Alter: zwischen 16 und 20
Größe: klein bis mittel
Gewicht: irrelevant bei schmaler Statur
Bei Interesse bitte melden: 0900-273-829-27
Wir bezahlen gut!“
Ich bekam große Augen. „Krass, wo hast du die denn gefunden?“
Oskar grinste: „Auf dem Arbeitstisch meines Kollegen lag ´n ganzer Stapel Zeitungen rum. Ja, und ich hatte halt gestern kaum Termine, aber viel Zeit. Da hab‘ ich mir die Anzeigen mal durchgelesen und siehe da!“
„Ey, ich freu mich so!“ Vor Aufregung verschluckte ich mich fast an der Semmel. „Was das wohl für eine Produktion sein wird?“
„Ganz ruhig, Tobi“, sagte Oskar und legte den Arm um mich. „Ich freu mich auch für dich und ich bin mir sicher das wird ganz toll!“
Im nächsten Moment nahm mich Oskar liebevoll in den Arm und begann mich zu streicheln.

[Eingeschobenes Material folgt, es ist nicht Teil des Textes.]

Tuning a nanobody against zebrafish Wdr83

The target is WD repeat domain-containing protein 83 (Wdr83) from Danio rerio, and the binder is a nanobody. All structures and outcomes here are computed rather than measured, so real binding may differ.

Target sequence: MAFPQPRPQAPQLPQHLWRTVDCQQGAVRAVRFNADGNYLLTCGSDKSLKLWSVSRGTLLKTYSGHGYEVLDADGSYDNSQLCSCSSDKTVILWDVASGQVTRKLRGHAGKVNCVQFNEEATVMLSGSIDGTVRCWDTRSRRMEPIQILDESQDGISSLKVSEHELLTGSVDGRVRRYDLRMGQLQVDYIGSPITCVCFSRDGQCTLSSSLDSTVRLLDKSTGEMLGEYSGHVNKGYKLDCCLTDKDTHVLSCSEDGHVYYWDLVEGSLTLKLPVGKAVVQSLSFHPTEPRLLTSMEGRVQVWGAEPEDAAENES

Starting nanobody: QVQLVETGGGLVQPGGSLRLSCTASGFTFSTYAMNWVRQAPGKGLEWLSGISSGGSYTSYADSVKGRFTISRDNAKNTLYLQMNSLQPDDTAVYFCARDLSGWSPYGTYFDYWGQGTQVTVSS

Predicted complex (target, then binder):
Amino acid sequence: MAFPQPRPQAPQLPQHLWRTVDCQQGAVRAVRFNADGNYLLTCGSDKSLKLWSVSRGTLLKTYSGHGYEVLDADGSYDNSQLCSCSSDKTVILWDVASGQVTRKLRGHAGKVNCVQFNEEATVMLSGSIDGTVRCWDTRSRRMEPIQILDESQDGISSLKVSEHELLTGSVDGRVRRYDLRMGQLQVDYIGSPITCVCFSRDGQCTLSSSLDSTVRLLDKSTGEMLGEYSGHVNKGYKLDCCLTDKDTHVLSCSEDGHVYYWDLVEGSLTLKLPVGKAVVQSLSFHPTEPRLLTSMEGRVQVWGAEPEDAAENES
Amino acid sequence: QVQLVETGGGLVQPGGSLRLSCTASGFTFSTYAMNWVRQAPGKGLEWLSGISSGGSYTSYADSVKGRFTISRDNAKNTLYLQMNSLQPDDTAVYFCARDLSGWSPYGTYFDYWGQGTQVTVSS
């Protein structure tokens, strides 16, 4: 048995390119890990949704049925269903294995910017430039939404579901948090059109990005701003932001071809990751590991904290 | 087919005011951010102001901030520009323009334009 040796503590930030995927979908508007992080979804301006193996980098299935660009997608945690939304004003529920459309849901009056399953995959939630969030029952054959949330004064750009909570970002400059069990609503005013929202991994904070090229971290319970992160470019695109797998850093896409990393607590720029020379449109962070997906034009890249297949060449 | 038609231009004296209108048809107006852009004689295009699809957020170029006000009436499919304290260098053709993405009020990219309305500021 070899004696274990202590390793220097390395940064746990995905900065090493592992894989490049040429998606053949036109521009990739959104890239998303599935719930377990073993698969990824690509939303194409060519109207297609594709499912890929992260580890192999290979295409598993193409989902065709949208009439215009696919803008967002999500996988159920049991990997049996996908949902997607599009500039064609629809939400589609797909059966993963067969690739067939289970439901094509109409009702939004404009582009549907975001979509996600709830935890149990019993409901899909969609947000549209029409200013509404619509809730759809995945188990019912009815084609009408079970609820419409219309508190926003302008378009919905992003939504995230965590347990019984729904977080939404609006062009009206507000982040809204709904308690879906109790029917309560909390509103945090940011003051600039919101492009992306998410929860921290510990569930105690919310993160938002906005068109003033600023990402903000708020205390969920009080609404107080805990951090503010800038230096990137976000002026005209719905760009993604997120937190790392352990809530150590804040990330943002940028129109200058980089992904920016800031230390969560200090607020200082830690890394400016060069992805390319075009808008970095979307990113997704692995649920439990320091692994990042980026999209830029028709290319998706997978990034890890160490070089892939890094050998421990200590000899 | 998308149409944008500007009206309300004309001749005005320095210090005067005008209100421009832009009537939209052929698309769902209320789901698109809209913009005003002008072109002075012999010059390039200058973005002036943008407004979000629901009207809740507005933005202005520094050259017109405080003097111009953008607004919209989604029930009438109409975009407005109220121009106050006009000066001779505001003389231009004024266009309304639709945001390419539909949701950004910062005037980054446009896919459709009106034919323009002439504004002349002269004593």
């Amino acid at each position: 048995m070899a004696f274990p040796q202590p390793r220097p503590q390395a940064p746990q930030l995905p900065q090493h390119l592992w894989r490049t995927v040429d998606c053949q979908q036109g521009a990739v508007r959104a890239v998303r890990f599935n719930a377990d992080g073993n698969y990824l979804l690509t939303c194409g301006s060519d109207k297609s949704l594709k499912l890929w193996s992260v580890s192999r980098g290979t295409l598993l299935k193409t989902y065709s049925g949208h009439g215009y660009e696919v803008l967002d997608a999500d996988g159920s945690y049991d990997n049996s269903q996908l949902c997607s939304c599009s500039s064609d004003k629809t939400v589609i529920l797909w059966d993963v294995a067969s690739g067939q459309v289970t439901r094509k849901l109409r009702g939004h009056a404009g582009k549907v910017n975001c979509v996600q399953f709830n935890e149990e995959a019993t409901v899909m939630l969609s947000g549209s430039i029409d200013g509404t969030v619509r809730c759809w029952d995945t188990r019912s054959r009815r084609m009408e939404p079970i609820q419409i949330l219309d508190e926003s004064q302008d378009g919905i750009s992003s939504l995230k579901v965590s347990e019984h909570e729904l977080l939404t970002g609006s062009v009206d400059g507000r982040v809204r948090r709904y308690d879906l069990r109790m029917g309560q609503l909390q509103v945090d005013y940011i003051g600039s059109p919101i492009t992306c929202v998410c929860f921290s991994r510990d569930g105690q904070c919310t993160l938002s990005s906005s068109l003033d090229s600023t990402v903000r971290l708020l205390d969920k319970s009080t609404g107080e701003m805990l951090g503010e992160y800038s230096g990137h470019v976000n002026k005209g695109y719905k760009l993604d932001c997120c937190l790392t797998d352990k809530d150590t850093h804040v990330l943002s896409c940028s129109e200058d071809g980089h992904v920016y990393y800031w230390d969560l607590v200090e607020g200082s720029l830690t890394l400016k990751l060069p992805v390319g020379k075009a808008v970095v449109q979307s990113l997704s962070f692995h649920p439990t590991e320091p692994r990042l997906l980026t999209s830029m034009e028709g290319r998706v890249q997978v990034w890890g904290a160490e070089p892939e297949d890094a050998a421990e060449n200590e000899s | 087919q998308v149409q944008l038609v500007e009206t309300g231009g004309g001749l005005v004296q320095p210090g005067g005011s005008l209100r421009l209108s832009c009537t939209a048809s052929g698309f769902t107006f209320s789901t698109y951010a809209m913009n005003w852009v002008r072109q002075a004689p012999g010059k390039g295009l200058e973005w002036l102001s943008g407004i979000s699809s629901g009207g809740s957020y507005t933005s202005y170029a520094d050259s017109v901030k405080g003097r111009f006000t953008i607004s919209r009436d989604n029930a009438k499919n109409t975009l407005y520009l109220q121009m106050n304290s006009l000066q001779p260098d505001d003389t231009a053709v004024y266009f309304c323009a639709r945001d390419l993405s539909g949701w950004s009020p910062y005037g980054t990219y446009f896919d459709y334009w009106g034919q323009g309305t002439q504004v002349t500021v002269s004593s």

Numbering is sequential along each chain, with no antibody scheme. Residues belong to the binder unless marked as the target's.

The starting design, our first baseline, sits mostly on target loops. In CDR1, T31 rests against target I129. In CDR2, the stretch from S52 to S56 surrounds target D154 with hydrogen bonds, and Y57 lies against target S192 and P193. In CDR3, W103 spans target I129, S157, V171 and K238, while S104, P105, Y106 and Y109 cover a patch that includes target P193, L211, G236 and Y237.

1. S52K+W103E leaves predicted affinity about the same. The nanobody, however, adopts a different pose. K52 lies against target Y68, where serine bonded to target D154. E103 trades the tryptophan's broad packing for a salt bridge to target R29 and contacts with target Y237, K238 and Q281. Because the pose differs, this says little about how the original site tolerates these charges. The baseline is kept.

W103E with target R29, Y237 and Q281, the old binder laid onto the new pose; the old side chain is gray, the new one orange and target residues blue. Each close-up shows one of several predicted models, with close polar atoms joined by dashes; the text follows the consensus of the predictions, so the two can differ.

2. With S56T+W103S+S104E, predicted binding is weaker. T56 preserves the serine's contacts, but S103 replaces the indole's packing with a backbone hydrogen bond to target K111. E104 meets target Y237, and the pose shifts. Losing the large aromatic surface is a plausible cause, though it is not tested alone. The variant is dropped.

Noch am selben Tag rief ich die Nummer an und sprach mit dem Produzenten. Es war ein netter junger Mann, der Stimme nach zumindest. Vermutlich nur etwas älter als ich. Zwar stellte er mir einige merkwürdige Fragen – beispielsweise auf welches Alter mich fremde Leute schätzen würden – aber letztendlich war er ganz angetan von mir und sagte zu.

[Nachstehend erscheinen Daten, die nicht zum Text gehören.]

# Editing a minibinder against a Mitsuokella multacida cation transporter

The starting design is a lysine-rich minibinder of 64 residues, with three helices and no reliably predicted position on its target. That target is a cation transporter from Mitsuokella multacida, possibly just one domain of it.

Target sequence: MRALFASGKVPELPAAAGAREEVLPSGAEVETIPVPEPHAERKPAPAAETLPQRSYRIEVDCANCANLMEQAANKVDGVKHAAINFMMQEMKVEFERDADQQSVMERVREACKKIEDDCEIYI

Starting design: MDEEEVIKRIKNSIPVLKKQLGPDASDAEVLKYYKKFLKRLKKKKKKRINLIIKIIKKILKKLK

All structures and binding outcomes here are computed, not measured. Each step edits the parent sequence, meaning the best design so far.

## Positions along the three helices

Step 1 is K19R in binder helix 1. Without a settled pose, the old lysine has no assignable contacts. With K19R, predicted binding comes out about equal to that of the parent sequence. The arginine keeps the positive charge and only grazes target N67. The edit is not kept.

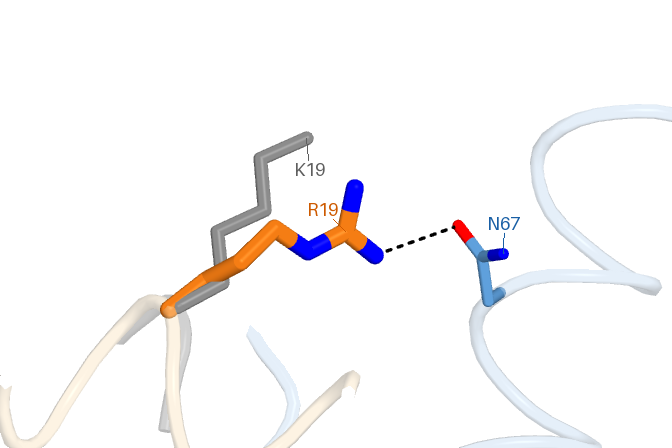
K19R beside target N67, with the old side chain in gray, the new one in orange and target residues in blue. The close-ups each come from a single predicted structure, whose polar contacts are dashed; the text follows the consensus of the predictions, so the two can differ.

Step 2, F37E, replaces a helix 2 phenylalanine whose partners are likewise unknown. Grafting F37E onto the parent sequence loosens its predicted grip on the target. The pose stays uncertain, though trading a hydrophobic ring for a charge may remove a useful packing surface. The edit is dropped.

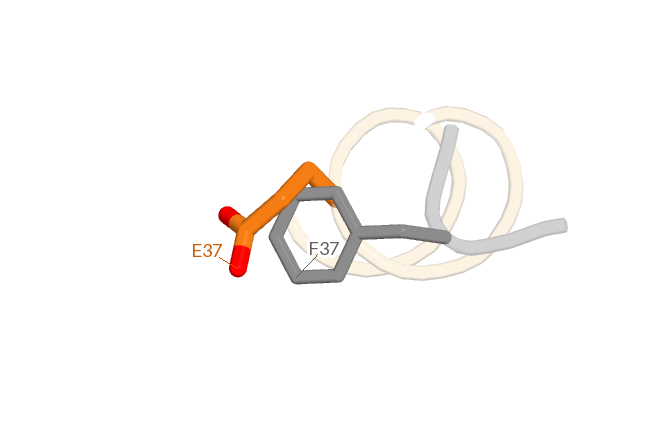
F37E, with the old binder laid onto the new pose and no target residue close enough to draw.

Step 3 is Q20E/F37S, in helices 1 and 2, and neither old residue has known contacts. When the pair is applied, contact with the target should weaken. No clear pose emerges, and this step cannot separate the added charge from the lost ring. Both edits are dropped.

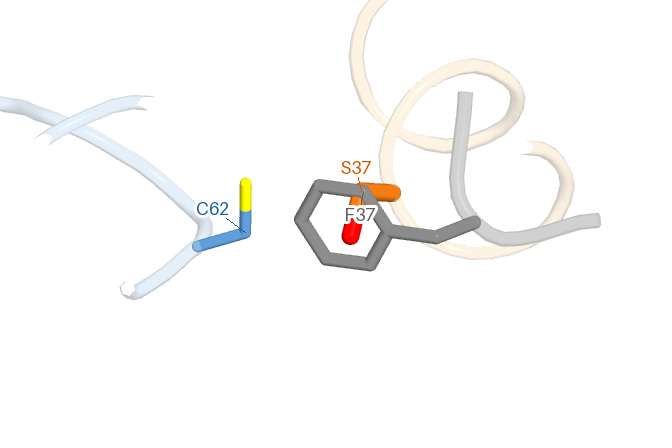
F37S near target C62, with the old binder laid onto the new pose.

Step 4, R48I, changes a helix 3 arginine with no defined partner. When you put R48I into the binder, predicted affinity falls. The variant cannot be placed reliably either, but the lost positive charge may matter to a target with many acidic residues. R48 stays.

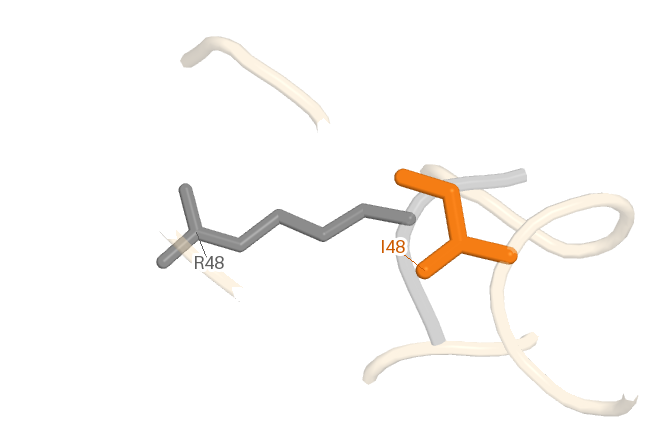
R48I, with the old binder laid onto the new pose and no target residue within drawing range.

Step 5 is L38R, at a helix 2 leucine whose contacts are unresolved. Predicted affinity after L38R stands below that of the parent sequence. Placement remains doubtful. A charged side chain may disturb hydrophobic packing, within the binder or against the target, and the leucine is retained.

So kam es, dass ich einige Tage später mit meinem klapprigen Fahrrad zu einem grauen Betonklotz fuhr, der sich Studiokomplex schimpfte. Von außen sah es nicht gerade einladend aus und ich bekam ein bisschen Bammel. Kurz überlegte ich schon umzukehren – vielleicht hatte ich mich ja doch in der Adresse geirrt. Doch ein Blick aufs Klingelschild verriet mir, dass ich wohl doch richtig war.

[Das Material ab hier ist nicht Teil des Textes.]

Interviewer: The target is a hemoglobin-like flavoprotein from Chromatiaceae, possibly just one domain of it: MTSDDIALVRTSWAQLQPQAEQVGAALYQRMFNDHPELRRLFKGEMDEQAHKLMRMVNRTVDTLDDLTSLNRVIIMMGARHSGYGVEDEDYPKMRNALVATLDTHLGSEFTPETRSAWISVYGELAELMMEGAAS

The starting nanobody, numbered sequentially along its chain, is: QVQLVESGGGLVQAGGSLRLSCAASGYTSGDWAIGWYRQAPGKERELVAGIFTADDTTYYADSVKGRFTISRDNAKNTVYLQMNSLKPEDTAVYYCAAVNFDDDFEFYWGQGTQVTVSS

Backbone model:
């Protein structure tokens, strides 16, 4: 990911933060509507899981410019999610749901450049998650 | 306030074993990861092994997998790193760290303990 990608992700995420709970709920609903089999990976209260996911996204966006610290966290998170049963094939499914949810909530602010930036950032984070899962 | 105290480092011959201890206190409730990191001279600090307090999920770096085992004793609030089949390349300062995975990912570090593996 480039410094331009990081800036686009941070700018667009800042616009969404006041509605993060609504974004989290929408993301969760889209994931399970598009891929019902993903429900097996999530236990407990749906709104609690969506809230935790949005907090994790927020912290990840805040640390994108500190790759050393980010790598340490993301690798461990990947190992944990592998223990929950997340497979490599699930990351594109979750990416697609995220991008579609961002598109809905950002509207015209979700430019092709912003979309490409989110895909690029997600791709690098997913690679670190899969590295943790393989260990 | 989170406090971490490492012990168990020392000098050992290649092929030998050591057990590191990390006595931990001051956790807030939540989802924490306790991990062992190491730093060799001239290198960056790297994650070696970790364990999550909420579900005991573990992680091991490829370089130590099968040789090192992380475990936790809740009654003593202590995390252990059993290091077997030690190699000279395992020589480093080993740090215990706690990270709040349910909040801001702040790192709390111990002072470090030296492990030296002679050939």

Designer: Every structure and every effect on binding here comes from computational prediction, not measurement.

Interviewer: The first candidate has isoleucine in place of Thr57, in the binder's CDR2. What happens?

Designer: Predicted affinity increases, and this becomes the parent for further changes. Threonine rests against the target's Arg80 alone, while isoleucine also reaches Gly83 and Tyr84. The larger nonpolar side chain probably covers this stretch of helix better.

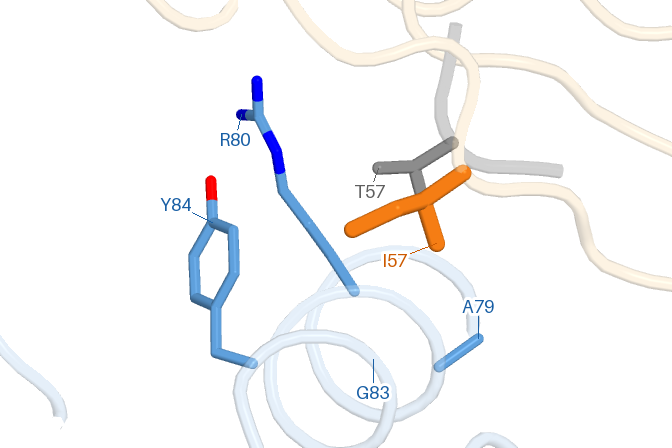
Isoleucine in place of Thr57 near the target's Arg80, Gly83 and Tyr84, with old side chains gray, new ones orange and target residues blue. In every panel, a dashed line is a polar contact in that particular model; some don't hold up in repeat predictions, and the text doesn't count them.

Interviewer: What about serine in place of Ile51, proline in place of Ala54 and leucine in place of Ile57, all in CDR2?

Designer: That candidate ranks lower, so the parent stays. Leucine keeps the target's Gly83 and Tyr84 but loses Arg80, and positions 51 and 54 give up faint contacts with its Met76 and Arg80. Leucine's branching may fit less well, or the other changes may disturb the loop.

‚Christiansen und Söhne Werbefilmagentur‘ stand darauf. Ich klingelte und ein lautes Summen deutete mir an, dass ich die Tür öffnen konnte. Zunächst ging es durch einen langen Gang. Die Wände waren komplett weiß und es an ihnen hing keine Verzierung. Dann machte der Gang einen Knick und ich erreichte die Rezeption.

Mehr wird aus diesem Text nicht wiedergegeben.